Exercise 5 — Refactor with a buffer
def system_a(energy, energy_delta):
energy_delta[:] += 1.0 # writer of energy_delta only
def system_b(energy, energy_delta):
energy_delta[:] -= 0.5 # writer of energy_delta only
def cleanup(energy, energy_delta):
energy[:] += energy_delta # the SOLE writer of energy
energy_delta[:] = 0
Now system_a and system_b are writer-disjoint with respect to energy; both write to energy_delta (which is also a violation, but a contained one — energy_delta is a side buffer, not load-bearing world state).
The architectural fix is one more level of buffering: each system writes to its own delta column.
def system_a(energy_delta_a): energy_delta_a[:] += 1.0
def system_b(energy_delta_b): energy_delta_b[:] -= 0.5
def cleanup(energy, energy_delta_a, energy_delta_b):
energy += energy_delta_a + energy_delta_b
energy_delta_a[:] = 0; energy_delta_b[:] = 0
This is the canonical pattern for parallel mutation: each writer has its own column; the merge happens in cleanup, single-threaded, on disjoint inputs. §31 — Disjoint write-sets parallelize freely develops it further.
Exercise 6 — Build an InspectionSystem
from contextlib import contextmanager
@contextmanager
def read_only_world(world):
"""Locks every column read-only for the duration of the inspection."""
columns = (world.pos_x, world.pos_y, world.vel_x, world.vel_y, world.energy, world.id)
for c in columns:
c.flags.writeable = False
try:
yield
finally:
for c in columns:
c.flags.writeable = True
def inspect(world) -> dict:
"""A read-only system; returns a snapshot."""
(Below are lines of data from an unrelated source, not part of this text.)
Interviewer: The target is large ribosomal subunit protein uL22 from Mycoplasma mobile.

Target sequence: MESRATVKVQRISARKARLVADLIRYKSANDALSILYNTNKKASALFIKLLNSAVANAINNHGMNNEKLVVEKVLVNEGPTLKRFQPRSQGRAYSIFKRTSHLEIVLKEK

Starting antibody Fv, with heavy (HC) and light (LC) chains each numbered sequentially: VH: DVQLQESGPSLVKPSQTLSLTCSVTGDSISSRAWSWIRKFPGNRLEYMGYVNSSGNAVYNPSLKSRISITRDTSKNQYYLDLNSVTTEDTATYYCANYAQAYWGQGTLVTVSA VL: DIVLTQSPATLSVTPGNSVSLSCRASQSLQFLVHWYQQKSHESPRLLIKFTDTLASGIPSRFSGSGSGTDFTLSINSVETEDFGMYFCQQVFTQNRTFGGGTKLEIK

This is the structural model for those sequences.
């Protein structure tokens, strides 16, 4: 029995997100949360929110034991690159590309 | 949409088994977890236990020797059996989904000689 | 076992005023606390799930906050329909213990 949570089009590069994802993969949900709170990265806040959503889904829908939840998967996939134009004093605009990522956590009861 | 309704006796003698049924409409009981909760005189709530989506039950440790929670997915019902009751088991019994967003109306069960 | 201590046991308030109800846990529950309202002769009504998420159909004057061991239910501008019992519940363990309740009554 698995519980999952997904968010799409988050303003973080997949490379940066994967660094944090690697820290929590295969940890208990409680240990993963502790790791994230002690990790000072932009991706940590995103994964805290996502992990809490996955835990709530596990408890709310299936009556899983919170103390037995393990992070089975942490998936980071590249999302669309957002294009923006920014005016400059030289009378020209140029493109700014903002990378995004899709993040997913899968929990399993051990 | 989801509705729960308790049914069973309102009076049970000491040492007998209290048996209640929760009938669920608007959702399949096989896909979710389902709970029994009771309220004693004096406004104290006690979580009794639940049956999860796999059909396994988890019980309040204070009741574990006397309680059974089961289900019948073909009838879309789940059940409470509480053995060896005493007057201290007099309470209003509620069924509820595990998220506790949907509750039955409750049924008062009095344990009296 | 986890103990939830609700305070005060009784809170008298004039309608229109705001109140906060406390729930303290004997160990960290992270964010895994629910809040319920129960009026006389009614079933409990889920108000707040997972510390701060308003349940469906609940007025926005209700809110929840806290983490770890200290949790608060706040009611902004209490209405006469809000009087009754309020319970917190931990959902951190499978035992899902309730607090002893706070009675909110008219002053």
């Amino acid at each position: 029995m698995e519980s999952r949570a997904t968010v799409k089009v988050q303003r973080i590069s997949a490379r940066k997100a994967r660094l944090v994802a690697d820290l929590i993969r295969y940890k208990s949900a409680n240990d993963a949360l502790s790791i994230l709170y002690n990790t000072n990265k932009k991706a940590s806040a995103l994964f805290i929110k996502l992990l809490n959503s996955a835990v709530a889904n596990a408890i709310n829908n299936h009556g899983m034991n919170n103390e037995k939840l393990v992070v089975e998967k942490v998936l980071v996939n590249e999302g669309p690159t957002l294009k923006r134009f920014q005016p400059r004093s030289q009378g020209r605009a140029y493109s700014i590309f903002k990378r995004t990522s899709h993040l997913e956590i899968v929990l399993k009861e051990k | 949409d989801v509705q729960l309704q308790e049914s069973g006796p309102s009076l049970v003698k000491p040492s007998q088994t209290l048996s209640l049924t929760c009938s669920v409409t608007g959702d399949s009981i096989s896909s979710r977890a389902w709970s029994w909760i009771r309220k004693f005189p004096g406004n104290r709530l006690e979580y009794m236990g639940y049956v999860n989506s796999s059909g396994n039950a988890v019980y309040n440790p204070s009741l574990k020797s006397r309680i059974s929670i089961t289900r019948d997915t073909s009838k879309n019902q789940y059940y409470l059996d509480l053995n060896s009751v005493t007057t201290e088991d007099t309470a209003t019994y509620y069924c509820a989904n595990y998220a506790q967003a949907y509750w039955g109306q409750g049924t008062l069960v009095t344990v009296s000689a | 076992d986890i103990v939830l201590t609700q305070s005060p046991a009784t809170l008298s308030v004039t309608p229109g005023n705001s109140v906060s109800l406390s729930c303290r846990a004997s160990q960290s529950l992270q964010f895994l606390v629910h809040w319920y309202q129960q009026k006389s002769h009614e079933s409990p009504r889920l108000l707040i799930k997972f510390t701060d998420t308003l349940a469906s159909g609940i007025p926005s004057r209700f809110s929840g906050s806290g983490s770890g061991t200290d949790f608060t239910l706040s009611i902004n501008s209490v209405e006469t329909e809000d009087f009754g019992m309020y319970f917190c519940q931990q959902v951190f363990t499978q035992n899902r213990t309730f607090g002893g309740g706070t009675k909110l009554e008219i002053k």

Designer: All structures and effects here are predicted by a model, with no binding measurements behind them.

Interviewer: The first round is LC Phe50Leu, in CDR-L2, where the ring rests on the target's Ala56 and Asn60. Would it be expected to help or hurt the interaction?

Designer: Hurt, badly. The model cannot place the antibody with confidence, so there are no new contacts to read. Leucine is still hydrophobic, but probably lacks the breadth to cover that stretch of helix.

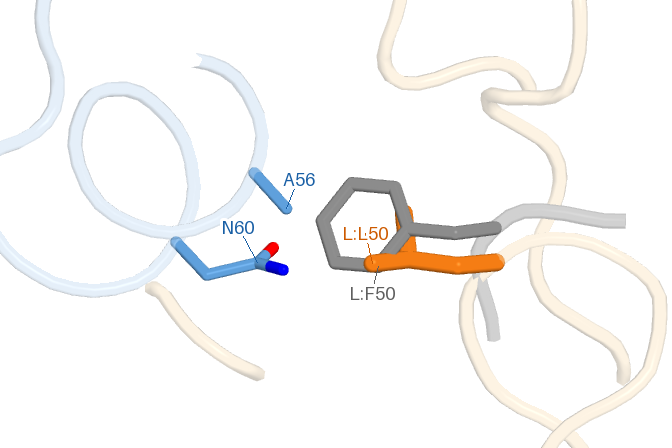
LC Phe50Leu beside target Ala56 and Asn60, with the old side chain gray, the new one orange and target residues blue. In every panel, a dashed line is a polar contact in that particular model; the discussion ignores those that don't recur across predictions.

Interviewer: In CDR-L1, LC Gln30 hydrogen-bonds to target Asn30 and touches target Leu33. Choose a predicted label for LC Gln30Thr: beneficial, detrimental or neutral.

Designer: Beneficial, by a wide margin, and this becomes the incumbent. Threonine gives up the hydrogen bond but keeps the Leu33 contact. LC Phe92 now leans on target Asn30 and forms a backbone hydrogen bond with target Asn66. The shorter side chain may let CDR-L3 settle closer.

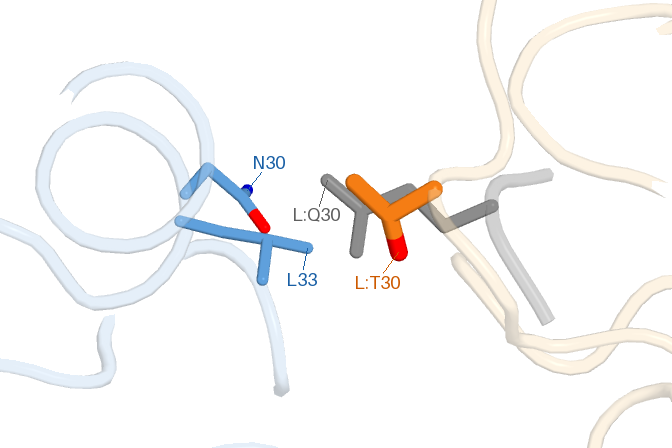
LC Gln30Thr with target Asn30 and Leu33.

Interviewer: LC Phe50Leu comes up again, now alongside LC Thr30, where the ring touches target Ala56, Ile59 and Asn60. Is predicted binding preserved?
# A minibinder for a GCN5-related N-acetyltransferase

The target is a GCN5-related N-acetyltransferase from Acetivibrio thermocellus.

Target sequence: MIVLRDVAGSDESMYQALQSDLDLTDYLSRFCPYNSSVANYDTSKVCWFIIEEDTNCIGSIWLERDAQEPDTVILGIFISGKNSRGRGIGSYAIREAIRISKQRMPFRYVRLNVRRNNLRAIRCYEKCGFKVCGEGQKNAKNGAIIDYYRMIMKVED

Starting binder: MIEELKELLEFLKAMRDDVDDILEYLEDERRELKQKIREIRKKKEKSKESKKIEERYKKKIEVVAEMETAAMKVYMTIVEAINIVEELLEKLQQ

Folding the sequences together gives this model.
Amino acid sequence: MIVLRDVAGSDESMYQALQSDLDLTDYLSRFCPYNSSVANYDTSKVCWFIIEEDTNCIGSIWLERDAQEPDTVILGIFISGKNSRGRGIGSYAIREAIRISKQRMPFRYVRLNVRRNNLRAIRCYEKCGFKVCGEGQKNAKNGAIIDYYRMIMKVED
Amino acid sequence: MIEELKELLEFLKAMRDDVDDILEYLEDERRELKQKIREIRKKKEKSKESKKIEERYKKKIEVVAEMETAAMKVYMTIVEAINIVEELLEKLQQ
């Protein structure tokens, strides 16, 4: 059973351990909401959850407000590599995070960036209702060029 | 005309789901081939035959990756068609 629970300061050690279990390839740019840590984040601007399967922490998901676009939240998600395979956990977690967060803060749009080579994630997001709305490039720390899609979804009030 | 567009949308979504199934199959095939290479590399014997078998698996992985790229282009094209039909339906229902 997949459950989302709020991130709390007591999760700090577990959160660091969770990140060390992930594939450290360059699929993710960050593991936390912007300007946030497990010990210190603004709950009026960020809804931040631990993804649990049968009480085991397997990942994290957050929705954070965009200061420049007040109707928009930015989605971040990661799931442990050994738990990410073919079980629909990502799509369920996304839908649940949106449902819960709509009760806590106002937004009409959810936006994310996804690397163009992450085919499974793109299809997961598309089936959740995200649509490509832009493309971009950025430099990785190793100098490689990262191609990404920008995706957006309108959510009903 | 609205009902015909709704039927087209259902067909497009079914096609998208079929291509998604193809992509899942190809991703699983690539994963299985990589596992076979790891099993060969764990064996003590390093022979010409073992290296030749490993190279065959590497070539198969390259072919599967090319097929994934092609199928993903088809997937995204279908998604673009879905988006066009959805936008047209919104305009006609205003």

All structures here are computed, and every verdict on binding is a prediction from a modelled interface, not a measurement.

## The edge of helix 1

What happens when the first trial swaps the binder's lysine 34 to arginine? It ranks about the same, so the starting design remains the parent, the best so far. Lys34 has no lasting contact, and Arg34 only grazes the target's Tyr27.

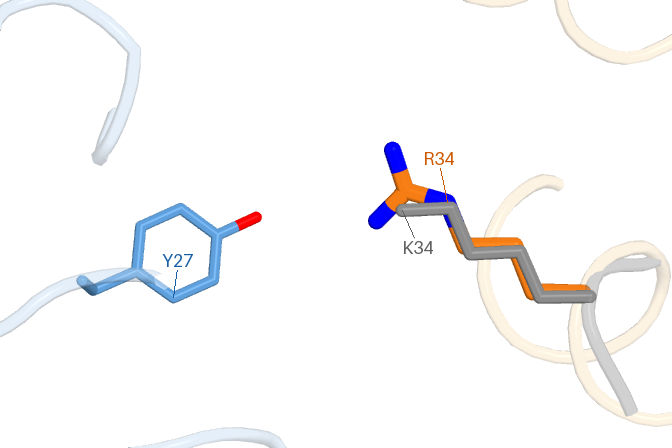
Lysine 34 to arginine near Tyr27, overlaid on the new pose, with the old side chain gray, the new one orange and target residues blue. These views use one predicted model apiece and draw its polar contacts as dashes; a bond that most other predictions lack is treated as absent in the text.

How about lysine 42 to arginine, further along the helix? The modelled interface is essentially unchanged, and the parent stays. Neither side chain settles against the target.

with read_only_world(world):
return {
"n_active": world.n_active,
"energy_min": float(world.energy[: world.n_active].min()),
"energy_max": float(world.energy[: world.n_active].max()),
"centre_of_mass": (float(world.pos_x[: world.n_active].mean()),
float(world.pos_y[: world.n_active].mean())),
}
The system reads everything, writes nothing, locks the world for the duration. Any accidental write inside the inspection raises ValueError immediately. The lock is dropped on exit, so subsequent (non-inspection) systems can mutate normally.
This is the §43 test as system shape. A test that “verifies the world is consistent” runs in the same shape: lock, read, assert, unlock.
Exercise 7 — The cleanup system as canonical writer (stretch)
def write_audit(world, system_func):
"""Record which columns each system wrote during one tick."""
snapshot_before = {name: getattr(world, name).tobytes() for name in world.column_names}
system_func(world)
written = []
for name, before in snapshot_before.items():
after = getattr(world, name).tobytes()
if after != before:
written.append(name)
return written
# After running each system, assert which ones it should have written
expected = {
"motion": {"pos_x", "pos_y"},
"next_event": {"pending_event"},
"apply_eat": {"to_remove", "energy_delta"}, # buffers, not live tables
"apply_starve": {"to_remove"},
"cleanup": {"pos_x", "pos_y", "vel_x", "vel_y", "energy", "id", "n_active",
"id_to_slot", "to_remove", "to_insert_pos_x", ...}, # cleanup writes everything
}
for name, func in systems:
written = write_audit(world, func)
assert set(written) <= expected[name], f"{name} wrote {written} — unexpected: {set(written) - expected[name]}"
The audit is itself a system. It runs once per tick (or in a CI-only build) and asserts the structural property: every system writes only what it claims to write. A drift between expected and actual is the signal that someone added a side-effect — exactly the violation the single-writer rule forbids.
In Python this is the closest you get to a borrow checker. It runs at runtime, with O(N) overhead per tick (the byte snapshots), and it catches violations at the smallest mutation. Disable it in production; keep it on in CI.